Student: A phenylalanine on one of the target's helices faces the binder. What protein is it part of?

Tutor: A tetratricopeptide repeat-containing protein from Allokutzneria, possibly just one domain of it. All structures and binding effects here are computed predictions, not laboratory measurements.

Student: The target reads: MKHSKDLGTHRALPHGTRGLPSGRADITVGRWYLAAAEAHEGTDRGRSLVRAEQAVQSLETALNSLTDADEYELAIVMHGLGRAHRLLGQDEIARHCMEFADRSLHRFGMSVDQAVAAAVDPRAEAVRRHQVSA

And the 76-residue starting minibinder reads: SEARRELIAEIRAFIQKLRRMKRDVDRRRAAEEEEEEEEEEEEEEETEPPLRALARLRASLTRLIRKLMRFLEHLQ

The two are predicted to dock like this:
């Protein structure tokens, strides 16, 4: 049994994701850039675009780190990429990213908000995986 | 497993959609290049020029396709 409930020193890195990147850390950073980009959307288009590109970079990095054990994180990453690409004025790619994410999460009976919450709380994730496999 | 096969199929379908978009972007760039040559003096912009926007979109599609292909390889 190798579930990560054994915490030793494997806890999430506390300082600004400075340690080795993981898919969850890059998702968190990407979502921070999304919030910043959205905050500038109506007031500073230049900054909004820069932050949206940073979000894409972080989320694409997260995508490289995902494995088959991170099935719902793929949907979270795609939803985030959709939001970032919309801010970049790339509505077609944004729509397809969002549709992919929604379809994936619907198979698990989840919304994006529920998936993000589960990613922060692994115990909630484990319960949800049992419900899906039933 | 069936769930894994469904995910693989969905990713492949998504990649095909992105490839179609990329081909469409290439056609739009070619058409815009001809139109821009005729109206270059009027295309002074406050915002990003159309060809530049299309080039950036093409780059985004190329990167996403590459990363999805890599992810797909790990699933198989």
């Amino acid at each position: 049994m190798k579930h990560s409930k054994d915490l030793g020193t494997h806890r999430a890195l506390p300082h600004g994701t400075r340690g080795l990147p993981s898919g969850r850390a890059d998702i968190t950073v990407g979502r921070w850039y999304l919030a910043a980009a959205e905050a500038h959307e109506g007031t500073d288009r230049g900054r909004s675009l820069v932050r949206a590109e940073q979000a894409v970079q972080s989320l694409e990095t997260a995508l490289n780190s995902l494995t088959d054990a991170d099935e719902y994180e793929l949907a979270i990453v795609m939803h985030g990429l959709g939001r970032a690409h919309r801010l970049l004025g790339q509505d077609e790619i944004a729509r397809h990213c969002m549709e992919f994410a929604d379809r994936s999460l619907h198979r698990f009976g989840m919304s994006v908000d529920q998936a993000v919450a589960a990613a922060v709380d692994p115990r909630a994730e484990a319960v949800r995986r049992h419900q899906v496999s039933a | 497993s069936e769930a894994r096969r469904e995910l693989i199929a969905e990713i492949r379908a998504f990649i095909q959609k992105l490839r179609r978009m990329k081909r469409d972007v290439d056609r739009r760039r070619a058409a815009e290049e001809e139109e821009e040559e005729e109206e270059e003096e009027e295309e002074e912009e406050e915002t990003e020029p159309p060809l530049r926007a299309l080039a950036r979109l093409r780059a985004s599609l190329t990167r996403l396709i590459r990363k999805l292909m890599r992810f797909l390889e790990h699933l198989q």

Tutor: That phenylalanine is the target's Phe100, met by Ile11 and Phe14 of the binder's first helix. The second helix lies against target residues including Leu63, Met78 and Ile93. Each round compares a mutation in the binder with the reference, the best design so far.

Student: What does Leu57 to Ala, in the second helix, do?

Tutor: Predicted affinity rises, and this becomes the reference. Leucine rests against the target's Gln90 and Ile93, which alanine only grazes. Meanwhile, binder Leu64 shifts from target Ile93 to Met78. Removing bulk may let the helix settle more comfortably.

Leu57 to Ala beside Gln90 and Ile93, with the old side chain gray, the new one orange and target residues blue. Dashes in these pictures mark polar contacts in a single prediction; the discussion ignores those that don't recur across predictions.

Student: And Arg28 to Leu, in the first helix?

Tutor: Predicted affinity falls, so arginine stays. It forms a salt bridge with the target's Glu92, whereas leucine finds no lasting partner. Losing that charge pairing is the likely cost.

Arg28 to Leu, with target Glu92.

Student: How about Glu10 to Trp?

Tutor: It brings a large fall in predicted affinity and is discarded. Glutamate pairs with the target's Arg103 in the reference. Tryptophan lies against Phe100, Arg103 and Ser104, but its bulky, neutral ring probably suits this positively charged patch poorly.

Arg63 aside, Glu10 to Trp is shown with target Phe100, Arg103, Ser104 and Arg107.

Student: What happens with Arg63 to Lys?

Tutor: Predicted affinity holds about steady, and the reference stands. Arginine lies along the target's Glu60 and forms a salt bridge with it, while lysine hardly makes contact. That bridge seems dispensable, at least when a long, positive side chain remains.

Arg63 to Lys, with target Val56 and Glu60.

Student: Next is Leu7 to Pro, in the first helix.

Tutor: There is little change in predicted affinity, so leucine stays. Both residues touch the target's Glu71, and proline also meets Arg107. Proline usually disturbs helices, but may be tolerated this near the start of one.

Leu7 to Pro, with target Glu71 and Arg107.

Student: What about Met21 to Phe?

- _Work instruction_: In the entries above, how many lines contain the word "reads"? Answer with the number only.

- _Answer section_: 2